Au lieu de quoi, elle se faisait souvent insulter par des gros connards qui se baladaient les week end dans le quartier et leurs mioches, les montraient du doigt en ricanant comme les fils de connards peuvent ricaner.

Et depuis ce jour, chaque fois que je pouvais passer un moment avec Josy, en tout bien tout honneur, c’était un plaisir immense.

On parlait de tout, du boulot, d’art, de cinoche et surtout on rigolait comme de vieux amis d’enfance. Josy, c’était devenu ma famille. Souvent, je devais consoler sa morosité à cause de sa fille qui était retournée vivre chez sa grand-mère à Lons-le-Saunier et qu’elle aimerait bien avoir plus de temps avec elle. Mais, avec son boulot sur le trottoir, elle avait peur que sa minotte en prenne ombrage. N’empêche qu’ en général, il n’y avait pas plus gai que mon amie de la rue du Pas de la Mule.

Un beau jour, je lui parle de ma passion pour la pêche à la mouche et la Josy ouvre des yeux comme des soucoupes

« Quoi ? Tu accroches des mouches un hameçon ? Mais, c’est dégueulasse ce truc la. »

Alors je commence à lui raconter les plumes de coq et les poils de lièvre et tout le tremblement et je vois la Josy qui gobe tout ça et que ça à l’air de la remuer bien profond.

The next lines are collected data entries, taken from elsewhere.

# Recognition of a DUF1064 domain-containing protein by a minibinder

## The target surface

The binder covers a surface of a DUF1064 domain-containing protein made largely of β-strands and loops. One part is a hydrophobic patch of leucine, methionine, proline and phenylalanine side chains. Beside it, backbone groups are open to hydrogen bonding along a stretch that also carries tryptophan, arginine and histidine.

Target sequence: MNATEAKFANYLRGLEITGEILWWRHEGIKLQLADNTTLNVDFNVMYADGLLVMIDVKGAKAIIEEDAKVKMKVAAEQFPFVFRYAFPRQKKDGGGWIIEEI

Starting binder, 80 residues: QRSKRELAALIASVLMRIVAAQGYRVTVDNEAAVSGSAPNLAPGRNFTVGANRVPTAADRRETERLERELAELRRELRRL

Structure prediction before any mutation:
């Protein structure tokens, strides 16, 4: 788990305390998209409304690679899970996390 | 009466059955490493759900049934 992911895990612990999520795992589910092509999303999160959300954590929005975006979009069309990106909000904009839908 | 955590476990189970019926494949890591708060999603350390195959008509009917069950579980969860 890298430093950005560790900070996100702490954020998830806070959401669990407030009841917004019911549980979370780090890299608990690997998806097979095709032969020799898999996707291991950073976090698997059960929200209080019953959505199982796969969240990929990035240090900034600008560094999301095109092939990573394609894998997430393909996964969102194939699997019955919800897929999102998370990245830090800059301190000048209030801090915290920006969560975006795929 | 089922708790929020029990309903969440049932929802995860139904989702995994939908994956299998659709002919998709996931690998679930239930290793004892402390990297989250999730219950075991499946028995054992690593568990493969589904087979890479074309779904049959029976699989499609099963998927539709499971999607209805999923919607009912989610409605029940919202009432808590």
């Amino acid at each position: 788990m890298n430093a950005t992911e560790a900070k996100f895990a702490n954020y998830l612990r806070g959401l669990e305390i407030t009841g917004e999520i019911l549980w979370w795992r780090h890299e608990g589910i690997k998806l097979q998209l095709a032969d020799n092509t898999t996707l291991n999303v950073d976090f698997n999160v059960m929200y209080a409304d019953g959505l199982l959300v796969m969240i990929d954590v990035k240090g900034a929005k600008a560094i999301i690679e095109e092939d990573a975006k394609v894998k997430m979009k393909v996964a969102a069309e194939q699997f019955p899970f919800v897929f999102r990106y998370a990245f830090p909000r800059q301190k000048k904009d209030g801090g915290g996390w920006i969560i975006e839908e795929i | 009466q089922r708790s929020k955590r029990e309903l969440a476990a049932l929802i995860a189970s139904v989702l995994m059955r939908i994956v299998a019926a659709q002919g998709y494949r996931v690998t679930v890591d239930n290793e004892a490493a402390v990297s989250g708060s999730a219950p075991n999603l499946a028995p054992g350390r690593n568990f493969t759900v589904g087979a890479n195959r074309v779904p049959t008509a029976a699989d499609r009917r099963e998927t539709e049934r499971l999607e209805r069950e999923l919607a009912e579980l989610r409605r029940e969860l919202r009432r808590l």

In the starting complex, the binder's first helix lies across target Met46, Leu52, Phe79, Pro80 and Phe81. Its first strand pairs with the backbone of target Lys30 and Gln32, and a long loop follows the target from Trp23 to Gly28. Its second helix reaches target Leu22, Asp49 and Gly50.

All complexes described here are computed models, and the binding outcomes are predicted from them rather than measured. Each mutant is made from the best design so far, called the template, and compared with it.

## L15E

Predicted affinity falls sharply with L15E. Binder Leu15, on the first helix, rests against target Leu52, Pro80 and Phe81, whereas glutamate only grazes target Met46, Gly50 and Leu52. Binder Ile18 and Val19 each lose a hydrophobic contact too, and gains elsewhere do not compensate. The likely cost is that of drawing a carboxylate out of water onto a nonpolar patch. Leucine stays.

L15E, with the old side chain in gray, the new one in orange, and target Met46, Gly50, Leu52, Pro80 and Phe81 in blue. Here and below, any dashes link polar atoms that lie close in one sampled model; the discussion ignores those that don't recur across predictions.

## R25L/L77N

« Dis donc ma copine, ça te dirait qu’on parte dimanche matin ensemble à la pêche ? Je connais une petite rivière toute douce pas très loin de Paris. On pourrait amener le casse-croûte et ça te changerait de Paname ?. »

Et le dimanche suivant, nous voilà tous les deux dans ma vieilles 4L bleue et le soleil est de la partie et Josy est folle de joie en me montrant du doigt les vaches dans les prés.

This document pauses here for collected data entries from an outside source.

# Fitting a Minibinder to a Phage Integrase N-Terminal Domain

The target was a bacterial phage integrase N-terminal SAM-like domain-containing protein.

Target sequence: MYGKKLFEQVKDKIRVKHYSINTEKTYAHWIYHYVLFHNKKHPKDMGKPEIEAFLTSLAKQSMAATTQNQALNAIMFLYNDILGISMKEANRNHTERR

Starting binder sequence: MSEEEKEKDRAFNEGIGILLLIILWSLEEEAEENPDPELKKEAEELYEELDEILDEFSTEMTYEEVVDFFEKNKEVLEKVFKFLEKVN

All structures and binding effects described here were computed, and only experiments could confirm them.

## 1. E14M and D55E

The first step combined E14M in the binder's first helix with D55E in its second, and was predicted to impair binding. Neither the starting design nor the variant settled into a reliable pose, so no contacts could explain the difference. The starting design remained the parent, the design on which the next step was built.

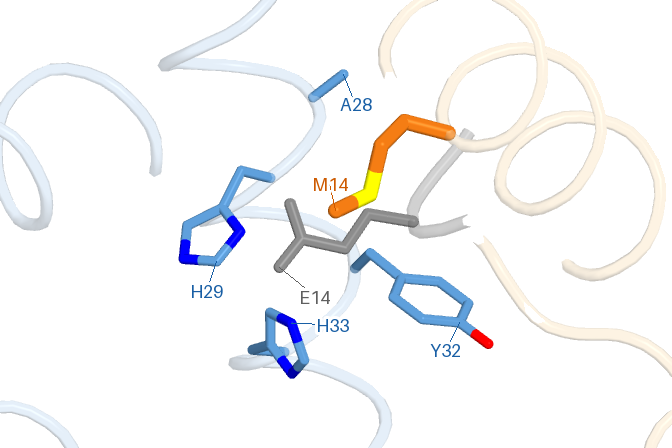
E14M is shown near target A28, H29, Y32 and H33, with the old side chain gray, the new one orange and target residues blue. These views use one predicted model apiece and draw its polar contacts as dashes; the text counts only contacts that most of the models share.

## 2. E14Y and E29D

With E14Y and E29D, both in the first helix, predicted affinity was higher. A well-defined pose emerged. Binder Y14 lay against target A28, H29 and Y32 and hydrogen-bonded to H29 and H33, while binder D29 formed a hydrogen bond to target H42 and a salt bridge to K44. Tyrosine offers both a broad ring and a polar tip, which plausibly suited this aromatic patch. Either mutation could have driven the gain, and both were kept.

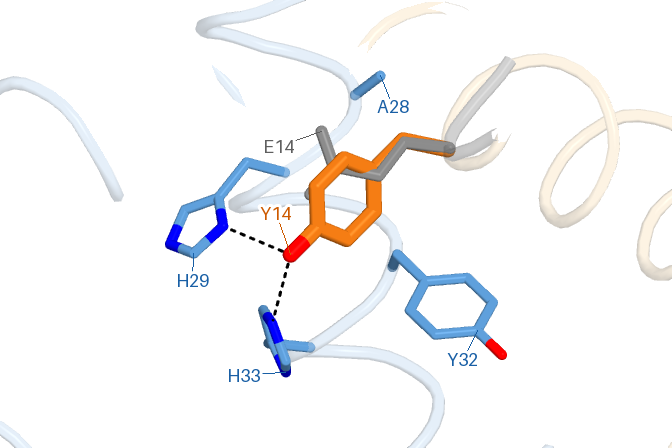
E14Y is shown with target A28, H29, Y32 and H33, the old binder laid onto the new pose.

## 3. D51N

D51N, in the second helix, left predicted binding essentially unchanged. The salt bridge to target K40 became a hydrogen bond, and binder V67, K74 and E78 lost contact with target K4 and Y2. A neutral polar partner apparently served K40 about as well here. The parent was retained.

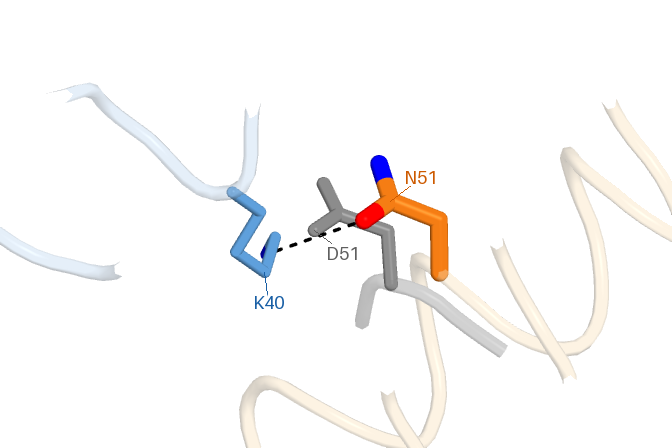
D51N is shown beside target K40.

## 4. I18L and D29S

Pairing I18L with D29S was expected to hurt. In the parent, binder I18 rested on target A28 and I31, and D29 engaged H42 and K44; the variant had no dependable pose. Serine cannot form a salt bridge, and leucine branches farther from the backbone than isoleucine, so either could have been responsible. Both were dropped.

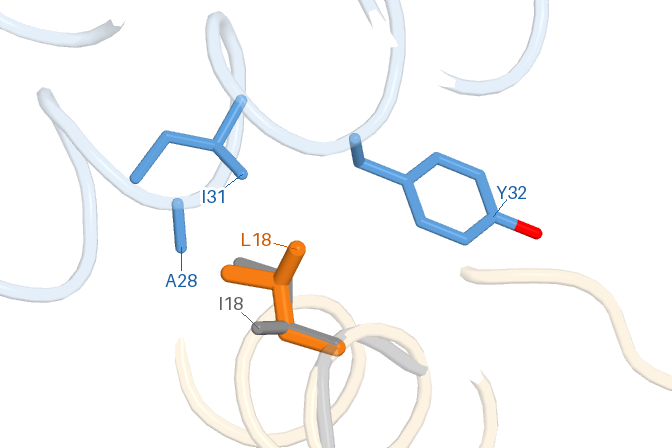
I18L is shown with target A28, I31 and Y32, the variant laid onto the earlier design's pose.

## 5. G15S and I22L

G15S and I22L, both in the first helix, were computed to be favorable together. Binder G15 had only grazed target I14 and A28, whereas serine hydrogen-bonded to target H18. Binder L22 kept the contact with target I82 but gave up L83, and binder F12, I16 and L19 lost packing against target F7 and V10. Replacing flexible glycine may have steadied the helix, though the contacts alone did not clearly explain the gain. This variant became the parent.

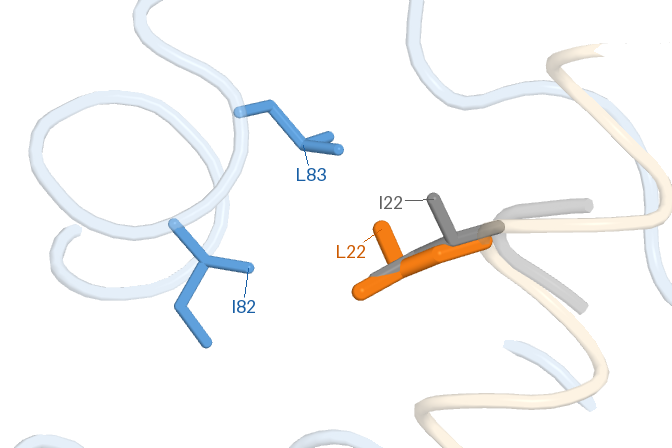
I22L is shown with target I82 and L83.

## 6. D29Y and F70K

« Tiens, Flèche, ça c’est une Normande et celle-là une Berrichonne. Regarde un peu ces nichons …! »

Arrivé au bord de l’eau, je monte ma canne et immédiatement je repère une petite bande de chevesne nonchalants près du bord opposé.

Je n’ai pas intérêt à manquer mon coup car Josy m’observe avec un petit sourire narquois qui veut dire « Si tu crois que tu vas m’épater, mon copain avec ta mouche à la noix ! »

Et au deuxième lancer, un petit chevesne se laisse tenter par mon imitation de scarabée. La tête qu’elle fait la Josy… Et n’en croit pas ses yeux quand je relâche l’animal.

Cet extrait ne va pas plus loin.